The Principal, a woman easily in her early forties scopes me up and down. Another lady was sat beside her, a lot younger, with striking blue eyes and blonde hair. "Take a seat, Mr. Baxter." She gestures to the chair in front of her. I nonchalantly settle down, trying my best to hide my anxiety as the women look at each other.
"Hello, Brooklyn. I am Principal Davies. Welcome to Eastwood Oaks Senior High. We are very pleased to have you. This is my colleague, Counselor Samuelson."
"Hello, Brooklyn, nice to meet you." The Counselor extends her hand. I leave her hanging. She gingerly draws back.
"You must be wondering why we are here. It is very important actually." Principal Davies looks at the Counselor.
"Yes, Principal. Brooklyn, we have your record here. It says you have been to six schools in the last four years. Is that correct?"
I nod in agreement. A bubble rises in my stomach.

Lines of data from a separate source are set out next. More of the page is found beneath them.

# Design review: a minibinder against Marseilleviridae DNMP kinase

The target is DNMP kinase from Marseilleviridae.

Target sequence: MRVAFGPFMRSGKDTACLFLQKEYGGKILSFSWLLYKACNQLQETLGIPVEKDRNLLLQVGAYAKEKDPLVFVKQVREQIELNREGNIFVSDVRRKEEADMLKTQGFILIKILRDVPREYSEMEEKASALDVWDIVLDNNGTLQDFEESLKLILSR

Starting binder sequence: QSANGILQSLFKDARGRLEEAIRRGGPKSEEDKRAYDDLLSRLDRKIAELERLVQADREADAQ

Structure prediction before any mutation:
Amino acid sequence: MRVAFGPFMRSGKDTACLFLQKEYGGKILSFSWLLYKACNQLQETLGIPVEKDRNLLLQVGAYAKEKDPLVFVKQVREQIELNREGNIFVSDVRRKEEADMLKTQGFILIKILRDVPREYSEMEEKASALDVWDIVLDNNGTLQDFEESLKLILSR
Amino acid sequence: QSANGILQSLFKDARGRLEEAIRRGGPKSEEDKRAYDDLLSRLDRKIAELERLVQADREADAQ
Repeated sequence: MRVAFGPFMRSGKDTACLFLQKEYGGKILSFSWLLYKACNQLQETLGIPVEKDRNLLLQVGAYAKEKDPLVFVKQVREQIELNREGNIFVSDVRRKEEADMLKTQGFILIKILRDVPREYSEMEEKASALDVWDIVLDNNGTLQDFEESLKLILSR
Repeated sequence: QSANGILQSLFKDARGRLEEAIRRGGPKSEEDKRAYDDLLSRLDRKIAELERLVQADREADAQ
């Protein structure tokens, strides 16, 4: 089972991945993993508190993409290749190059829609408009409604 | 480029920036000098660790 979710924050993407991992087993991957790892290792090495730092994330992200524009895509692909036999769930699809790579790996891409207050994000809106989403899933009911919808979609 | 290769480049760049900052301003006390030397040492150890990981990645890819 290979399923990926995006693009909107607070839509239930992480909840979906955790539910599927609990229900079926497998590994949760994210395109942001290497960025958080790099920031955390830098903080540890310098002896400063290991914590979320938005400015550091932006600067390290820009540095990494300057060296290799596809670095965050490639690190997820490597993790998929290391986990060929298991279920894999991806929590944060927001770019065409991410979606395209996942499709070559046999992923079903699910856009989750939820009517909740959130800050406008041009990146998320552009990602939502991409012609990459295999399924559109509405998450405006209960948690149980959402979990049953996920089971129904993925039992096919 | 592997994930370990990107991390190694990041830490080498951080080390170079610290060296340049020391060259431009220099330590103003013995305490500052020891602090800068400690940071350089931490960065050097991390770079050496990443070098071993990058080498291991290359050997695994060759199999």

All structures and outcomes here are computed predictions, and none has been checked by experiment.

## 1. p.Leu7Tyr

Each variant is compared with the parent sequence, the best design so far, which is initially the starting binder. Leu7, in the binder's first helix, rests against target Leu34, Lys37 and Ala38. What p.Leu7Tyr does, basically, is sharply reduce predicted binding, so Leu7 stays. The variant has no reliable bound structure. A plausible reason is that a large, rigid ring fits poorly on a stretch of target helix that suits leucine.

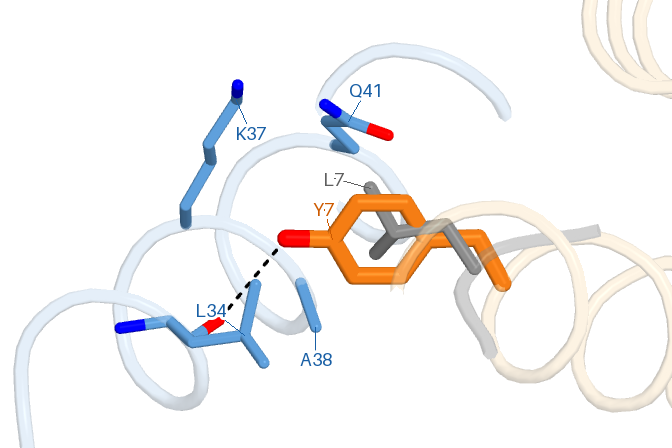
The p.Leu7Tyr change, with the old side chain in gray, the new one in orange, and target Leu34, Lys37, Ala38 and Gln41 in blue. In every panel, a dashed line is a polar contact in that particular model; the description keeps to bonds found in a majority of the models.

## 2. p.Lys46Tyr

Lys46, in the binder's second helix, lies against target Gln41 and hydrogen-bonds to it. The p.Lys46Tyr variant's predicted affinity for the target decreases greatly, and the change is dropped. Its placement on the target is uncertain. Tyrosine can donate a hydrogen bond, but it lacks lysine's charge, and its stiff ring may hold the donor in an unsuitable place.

They'll refuse admission. Oh, Lord.
"And you have been expelled from all of them, the latest one for having a bad record throughout the year and indulging in unforgivable non-disciplinary actions-"

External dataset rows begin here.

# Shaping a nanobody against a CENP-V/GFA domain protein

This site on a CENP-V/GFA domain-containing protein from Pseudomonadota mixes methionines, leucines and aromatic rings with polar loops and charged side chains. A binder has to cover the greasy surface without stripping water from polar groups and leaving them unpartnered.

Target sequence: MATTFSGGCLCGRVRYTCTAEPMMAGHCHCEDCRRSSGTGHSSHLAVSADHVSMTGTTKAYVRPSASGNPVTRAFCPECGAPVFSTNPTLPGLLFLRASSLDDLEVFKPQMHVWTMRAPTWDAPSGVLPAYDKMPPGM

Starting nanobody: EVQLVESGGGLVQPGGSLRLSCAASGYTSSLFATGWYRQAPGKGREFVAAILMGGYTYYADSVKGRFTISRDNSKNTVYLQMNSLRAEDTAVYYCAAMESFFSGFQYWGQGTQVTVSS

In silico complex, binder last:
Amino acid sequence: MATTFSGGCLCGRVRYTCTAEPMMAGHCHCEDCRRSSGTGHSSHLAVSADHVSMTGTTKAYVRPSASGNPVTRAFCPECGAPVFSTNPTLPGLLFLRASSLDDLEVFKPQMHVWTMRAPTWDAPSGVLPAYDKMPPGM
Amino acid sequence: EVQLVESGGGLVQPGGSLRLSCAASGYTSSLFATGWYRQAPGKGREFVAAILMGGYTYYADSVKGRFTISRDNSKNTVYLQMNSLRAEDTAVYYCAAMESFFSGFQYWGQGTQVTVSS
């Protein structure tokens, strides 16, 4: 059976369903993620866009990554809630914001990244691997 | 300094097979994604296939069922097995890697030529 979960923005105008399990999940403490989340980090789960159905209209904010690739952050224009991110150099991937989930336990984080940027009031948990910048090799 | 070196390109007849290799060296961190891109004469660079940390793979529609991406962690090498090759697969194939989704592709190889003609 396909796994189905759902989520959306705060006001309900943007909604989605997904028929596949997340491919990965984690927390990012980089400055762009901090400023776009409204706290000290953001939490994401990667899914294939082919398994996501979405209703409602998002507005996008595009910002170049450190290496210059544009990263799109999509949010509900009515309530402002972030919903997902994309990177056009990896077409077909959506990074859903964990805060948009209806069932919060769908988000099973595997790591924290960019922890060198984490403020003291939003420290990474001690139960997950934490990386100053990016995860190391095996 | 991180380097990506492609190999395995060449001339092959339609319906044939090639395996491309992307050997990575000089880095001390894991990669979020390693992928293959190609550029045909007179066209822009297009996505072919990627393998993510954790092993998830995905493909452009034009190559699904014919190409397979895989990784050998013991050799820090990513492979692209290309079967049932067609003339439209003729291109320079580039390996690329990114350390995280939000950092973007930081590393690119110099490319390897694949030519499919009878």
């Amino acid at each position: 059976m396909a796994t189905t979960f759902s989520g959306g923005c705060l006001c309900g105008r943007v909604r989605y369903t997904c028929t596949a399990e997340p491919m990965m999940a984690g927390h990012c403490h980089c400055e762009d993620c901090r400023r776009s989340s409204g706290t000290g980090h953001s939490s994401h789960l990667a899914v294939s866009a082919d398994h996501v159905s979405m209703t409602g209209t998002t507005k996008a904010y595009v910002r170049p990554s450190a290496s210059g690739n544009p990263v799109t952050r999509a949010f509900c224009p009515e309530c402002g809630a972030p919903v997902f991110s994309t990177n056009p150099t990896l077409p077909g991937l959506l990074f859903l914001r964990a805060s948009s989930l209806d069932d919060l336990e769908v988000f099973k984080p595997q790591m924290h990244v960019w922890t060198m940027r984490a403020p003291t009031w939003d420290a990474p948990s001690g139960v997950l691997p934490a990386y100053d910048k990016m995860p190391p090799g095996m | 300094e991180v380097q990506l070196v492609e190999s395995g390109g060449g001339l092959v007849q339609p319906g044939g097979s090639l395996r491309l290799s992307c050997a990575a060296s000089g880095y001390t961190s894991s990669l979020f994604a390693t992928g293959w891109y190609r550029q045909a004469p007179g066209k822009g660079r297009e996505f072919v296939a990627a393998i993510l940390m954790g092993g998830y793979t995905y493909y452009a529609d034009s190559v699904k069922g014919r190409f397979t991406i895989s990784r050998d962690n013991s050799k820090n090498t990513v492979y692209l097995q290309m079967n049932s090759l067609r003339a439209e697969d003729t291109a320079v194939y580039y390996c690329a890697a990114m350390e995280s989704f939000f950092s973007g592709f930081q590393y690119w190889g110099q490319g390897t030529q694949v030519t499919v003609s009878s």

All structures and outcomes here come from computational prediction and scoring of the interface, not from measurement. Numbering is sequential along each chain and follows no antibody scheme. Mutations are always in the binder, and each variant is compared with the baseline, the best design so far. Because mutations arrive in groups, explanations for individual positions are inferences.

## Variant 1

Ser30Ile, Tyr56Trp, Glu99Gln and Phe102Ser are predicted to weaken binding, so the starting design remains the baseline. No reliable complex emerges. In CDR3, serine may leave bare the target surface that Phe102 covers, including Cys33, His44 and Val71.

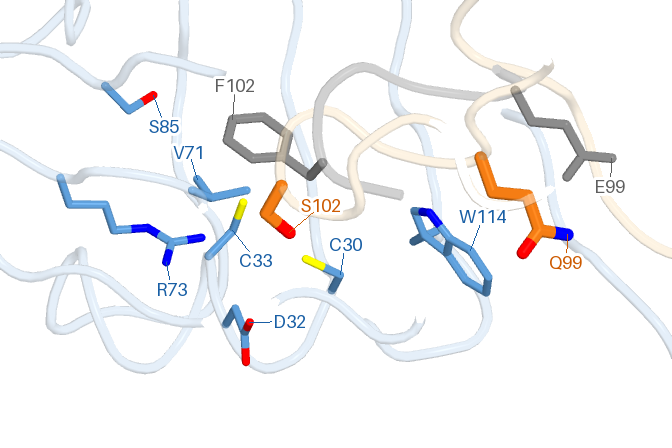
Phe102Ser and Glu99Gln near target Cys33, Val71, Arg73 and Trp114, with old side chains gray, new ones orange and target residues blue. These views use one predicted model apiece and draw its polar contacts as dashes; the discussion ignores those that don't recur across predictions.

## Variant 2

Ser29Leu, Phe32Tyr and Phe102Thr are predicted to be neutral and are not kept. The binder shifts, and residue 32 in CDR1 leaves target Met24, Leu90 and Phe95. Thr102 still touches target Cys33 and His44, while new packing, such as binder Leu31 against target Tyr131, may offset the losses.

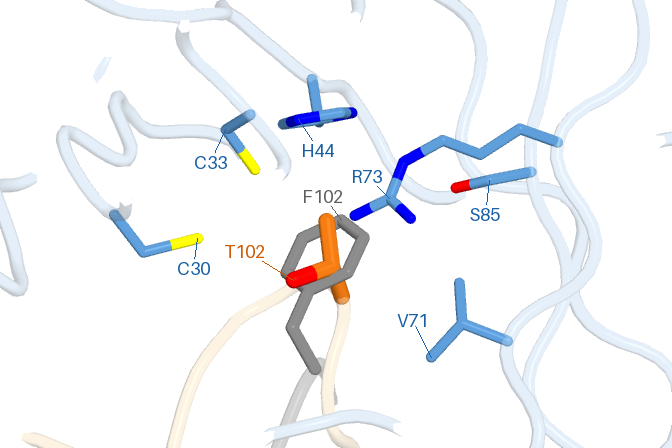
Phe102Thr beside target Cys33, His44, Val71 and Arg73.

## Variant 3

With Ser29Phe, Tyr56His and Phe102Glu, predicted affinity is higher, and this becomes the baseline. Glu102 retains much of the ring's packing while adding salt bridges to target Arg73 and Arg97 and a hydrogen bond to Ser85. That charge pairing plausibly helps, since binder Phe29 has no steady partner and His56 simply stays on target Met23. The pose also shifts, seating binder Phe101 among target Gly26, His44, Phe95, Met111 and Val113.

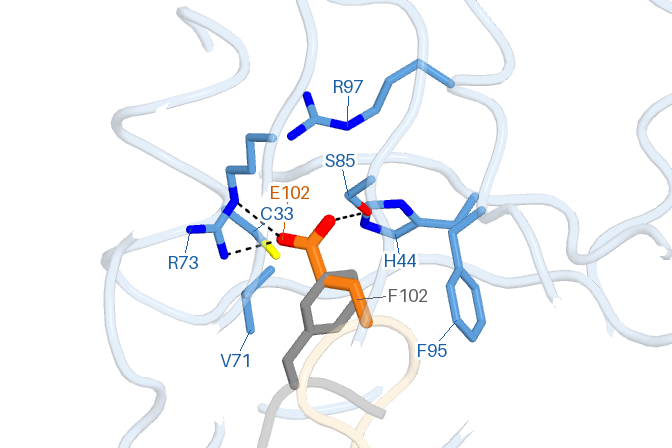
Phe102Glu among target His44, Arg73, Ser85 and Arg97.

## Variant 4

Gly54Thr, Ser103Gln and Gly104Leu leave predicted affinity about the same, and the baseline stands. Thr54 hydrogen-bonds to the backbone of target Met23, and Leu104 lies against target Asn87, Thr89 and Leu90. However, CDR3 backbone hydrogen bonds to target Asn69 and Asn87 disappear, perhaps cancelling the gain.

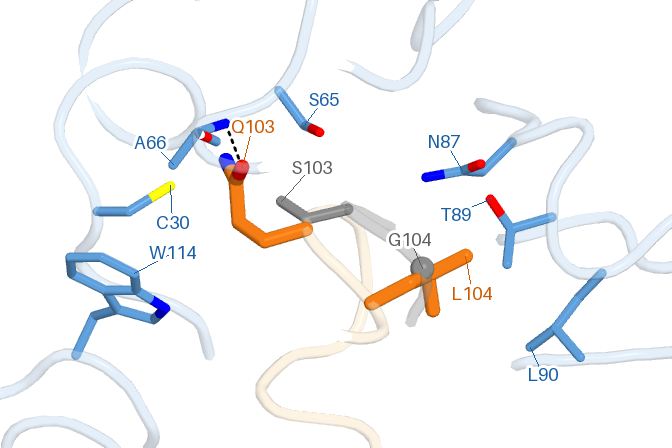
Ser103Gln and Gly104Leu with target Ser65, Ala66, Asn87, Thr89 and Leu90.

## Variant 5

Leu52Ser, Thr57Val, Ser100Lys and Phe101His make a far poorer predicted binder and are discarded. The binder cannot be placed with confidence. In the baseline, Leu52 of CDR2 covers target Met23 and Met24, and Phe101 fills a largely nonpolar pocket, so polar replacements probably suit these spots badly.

"I punched a girl and broke her nose. She had it coming."
A silence falls over the room. The Principal nods and the Counselor looks down at her hands.
Yep, not getting admission.
"So Brooklyn, we had a talk with your father the other day. Mr. Baxter." The Counselor continues. "He told us that you have some difficulties adjusting to life and you have had a terrible reputation back in the schools you have been expelled from."
No shit, Sherlock.
"So we suggested to sign you up for something we believe will help you overcome your... emotional obstacles." She tries her best to articulate with her hands to fill up the lack of a better or forbidden term maybe.
Principal Davies says, "We have signed you up for this counseling class that we hold in our school every Monday and if you check your schedule, you'll see you have Behavioral Modification in the second period. That's it. Your father and I have decided it'll be in your best interest."
What the heck?
"But my office is open to everyone at all times." Samuelson's smile makes me sick to my stomach. "So feel free to drop in whenever to feel the need."
"You are kidding, right?" I ask.
Principal Davies smiles. "I am afraid we are not, Mr. Baxter."
The Counselor steps in. "It is a class with kids just like you, who encounter trouble fitting in, have had frequent violent fits, and been a social recluse almost half their life. We sit in the hall, talk about our feelings, our troubles, or just talk! Most of these people haven't had a listening ear before they joined in and they have all made brilliant progress. It is wonderful and on the upside, it has no homework!" She flashes her million dollars blonde baby smile.
"No offense, lady, but are you always this happy?" I cross my arms across my chest and slump back into my chair.
The Principal's eyes harden in a blinking instant. "Counselor, would you give us a moment please?" She finally breaks the searing silence.
She waits for the Counselor to leave, and leans across the table so close that I can smell her morning coffee and cigarette. The door shuts us inside in a final reverberating 'click'.
"Mr. Baxter, we are a reputed institution open only to the brightest minds of the country -"
"You are going a little too far with that," I laugh and immediately witness her jaw stiffen.
"We are open to the brightest minds in the country, Mr. Baxter. Even under the wildest circumstances, we would not be granting you admission but for your father's reputation and his generosity. Your admission was never gotten, it was given. There are certain rules our fellows here follow. We do not smart talk, we do not interrupt, we do not bully nor hit any fellow student, we attend our classes, do our homework, listen to the teachers and thank the Almighty for blessing us with the excess that we get. Your father and I expect you to abide by these examples. Now, leave."